Entries provided >>
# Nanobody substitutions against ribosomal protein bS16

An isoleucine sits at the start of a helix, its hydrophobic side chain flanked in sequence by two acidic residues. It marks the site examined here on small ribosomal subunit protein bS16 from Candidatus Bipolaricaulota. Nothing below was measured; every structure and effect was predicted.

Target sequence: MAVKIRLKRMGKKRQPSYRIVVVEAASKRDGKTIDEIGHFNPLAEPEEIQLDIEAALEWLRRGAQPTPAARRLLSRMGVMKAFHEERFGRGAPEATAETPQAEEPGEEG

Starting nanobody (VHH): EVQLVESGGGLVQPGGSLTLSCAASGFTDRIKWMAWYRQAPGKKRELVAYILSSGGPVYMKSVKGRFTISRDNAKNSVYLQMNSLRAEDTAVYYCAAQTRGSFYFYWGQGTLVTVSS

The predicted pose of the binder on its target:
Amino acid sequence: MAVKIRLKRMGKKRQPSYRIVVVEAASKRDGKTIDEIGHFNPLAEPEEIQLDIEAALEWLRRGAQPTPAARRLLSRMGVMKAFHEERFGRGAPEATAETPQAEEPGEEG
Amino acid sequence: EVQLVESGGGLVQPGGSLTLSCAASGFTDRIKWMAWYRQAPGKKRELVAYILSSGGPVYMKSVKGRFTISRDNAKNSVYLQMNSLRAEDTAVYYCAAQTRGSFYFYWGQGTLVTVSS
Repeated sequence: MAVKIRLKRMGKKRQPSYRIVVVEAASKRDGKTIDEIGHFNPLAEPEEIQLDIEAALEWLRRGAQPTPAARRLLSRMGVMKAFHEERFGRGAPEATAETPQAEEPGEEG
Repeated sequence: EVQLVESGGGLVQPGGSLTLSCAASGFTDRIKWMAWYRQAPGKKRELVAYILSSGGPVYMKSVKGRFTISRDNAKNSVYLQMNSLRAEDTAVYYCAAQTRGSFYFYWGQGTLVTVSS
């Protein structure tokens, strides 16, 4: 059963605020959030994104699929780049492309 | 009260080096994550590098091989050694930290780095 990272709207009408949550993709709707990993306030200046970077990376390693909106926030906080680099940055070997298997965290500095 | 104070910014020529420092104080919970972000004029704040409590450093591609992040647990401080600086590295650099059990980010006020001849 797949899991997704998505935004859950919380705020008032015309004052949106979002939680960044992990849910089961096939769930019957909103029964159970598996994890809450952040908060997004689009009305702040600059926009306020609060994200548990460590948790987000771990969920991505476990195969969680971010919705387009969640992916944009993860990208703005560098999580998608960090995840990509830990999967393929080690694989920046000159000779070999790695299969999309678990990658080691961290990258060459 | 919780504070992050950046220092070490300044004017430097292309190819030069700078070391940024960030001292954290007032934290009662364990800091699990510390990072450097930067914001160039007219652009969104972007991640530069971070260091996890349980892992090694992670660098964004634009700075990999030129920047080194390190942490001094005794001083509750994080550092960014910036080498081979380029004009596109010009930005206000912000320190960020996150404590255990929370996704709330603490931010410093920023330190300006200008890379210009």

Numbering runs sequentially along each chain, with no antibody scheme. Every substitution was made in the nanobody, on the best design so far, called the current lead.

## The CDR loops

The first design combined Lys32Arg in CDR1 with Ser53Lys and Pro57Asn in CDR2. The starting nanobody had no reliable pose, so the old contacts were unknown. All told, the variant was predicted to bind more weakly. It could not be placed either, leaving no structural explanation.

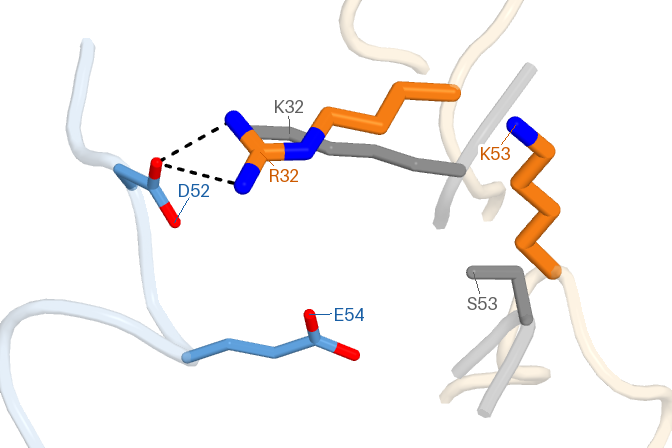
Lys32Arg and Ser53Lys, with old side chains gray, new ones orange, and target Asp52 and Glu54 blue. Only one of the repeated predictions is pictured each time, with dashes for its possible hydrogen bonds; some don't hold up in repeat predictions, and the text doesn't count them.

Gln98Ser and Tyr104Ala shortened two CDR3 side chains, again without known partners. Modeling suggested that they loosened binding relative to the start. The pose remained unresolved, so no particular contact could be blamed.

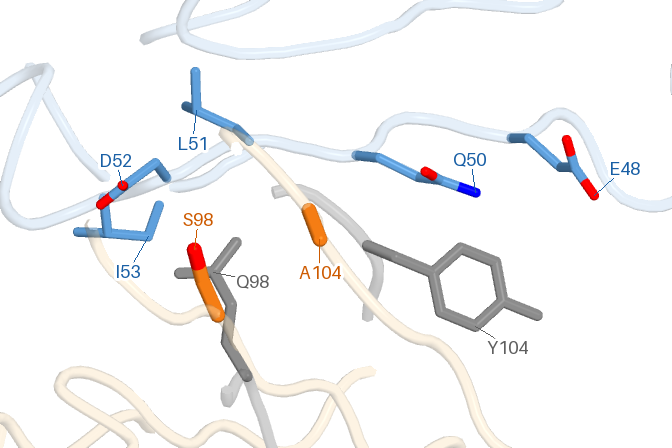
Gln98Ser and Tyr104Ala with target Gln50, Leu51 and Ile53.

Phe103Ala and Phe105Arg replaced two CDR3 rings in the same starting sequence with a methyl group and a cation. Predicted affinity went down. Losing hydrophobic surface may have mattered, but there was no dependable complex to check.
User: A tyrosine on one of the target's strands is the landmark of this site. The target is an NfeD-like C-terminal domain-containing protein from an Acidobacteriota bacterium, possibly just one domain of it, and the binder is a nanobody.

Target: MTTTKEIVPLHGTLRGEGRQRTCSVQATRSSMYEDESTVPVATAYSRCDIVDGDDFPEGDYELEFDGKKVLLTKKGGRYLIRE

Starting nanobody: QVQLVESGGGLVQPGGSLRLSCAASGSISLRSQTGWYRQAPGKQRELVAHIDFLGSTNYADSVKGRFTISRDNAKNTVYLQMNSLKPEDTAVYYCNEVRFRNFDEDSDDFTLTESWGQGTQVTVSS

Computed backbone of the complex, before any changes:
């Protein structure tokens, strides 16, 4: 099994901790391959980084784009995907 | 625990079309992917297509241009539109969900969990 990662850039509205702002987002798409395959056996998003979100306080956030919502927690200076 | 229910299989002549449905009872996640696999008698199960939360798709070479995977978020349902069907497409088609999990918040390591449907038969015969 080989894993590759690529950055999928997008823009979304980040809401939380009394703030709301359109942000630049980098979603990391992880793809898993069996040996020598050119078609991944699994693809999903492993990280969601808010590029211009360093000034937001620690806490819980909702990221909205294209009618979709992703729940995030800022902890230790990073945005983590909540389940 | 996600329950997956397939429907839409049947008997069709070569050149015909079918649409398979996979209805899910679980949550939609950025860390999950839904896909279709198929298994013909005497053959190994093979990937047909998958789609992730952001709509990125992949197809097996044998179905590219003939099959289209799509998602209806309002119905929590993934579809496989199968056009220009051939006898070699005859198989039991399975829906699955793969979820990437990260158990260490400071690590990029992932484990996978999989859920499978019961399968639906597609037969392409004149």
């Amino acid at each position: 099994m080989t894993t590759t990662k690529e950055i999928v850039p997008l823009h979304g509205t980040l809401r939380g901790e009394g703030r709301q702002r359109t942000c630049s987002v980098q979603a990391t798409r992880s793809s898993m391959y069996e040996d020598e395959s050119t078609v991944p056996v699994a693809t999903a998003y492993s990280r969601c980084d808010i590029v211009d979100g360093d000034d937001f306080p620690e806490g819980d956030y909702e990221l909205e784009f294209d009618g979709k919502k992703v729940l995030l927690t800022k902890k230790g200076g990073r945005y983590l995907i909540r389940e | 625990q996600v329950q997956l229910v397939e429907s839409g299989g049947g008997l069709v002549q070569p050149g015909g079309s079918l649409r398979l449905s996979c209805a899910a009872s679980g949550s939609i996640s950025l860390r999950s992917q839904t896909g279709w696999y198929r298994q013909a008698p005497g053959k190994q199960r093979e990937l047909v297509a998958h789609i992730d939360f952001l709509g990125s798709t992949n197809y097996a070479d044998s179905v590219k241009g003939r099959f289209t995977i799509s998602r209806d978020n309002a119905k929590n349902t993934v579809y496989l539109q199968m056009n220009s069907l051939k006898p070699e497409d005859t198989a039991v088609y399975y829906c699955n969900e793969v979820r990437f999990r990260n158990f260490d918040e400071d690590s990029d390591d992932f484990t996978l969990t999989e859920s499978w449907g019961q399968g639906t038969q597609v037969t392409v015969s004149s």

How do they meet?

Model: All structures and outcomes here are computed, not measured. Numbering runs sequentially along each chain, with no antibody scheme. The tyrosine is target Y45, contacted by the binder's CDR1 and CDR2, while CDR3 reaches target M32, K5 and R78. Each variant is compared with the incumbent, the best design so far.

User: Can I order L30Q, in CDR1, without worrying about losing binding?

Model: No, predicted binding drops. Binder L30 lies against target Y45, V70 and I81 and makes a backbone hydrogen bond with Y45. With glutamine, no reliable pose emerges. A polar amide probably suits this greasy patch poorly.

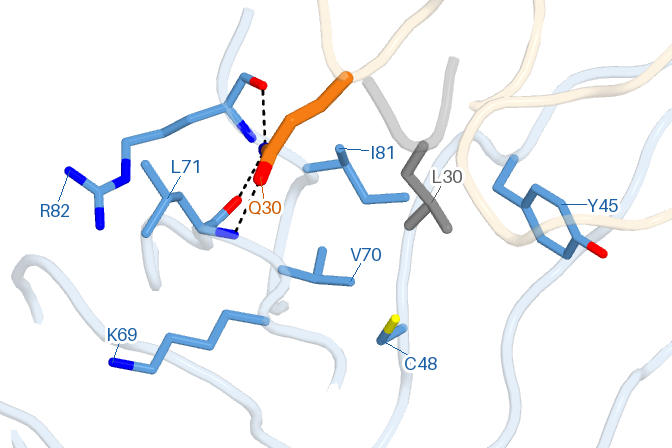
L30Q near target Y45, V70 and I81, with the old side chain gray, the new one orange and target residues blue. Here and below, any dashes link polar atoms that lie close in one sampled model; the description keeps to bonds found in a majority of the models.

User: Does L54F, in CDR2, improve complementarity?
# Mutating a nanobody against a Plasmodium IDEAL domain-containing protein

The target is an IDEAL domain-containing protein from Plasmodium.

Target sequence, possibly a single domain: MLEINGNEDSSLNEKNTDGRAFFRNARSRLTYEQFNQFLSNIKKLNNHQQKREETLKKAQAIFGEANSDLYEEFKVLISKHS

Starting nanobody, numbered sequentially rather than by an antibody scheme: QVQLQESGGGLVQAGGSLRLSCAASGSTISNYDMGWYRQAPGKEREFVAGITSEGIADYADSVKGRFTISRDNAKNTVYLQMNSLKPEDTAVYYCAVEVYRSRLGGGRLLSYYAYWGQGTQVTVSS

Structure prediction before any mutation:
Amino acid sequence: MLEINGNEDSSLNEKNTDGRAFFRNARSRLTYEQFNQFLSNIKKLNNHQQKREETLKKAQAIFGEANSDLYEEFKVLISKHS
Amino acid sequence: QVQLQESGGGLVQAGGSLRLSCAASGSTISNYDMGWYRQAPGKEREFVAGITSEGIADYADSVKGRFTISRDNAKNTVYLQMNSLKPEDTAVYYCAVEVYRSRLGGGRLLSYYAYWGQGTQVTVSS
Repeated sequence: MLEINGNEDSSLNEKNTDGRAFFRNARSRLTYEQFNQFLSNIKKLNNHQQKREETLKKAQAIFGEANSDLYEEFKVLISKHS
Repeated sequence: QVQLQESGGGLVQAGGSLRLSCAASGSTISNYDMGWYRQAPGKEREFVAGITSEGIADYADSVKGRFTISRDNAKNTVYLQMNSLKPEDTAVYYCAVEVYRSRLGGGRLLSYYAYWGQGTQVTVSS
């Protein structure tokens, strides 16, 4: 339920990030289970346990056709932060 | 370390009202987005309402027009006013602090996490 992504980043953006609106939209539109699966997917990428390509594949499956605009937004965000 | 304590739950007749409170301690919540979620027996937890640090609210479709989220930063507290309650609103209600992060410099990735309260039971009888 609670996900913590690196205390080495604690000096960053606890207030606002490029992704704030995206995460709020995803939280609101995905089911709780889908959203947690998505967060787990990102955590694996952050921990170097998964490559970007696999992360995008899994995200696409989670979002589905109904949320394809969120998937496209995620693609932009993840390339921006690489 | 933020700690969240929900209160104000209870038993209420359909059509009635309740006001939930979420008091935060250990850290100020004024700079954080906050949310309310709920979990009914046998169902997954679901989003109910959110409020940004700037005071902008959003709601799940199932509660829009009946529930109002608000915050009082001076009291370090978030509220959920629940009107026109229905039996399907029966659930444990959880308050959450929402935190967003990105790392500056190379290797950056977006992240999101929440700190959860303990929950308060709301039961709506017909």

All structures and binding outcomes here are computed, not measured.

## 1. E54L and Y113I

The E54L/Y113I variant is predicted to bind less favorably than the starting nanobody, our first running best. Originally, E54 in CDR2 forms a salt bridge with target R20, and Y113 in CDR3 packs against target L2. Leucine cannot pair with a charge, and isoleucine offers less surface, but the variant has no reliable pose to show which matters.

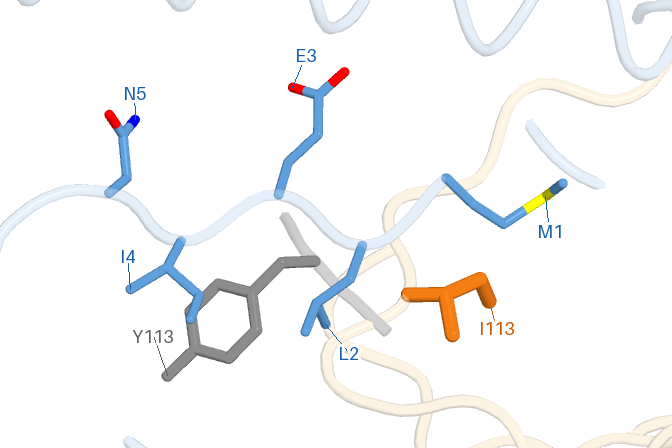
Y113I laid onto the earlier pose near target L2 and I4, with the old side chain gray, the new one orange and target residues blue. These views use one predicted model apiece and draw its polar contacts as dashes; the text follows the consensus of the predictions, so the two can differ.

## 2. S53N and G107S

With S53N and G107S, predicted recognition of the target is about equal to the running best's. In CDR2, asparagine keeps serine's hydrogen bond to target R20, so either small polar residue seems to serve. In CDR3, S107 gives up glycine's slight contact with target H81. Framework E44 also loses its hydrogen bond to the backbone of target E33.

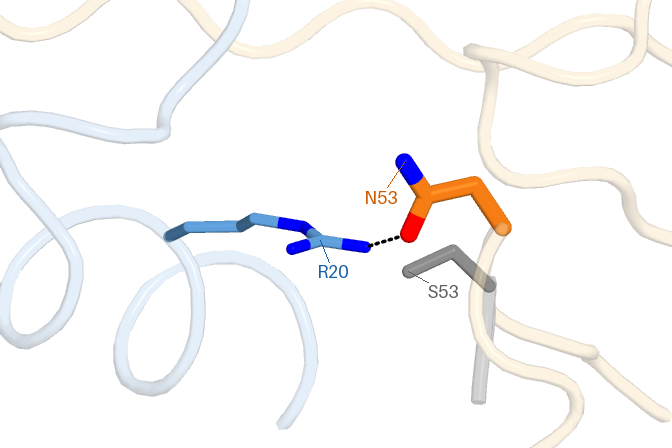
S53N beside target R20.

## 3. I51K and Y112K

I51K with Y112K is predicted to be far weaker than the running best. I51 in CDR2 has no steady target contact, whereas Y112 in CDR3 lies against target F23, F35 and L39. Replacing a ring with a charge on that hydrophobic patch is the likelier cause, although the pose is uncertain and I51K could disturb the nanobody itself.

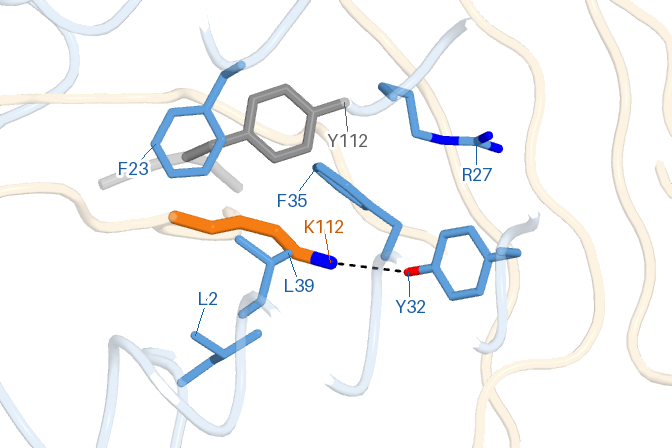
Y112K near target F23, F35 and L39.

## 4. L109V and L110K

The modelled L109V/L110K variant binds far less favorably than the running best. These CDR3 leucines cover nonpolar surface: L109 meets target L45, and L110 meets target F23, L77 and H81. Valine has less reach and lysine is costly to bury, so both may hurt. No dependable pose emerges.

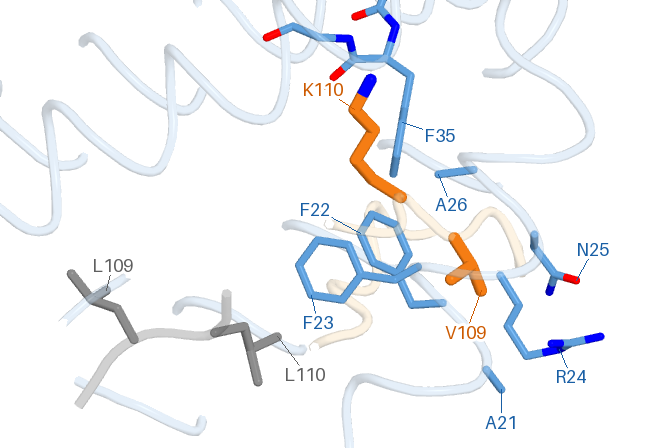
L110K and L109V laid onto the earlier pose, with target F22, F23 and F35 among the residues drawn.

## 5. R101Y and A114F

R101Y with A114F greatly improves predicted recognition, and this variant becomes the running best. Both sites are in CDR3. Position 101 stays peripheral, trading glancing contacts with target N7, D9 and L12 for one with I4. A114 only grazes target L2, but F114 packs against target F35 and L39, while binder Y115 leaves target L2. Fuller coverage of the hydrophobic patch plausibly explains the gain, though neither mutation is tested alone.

What is needed >> Starting from the data above, filter for lines with "earlier" and copy each one.

Exercise answer >>
Y113I laid onto the earlier pose near target L2 and I4, with the old side chain gray, the new one orange and target residues blue. These views use one predicted model apiece and draw its polar contacts as dashes; the text follows the consensus of the predictions, so the two can differ.
L110K and L109V laid onto the earlier pose, with target F22, F23 and F35 among the residues drawn.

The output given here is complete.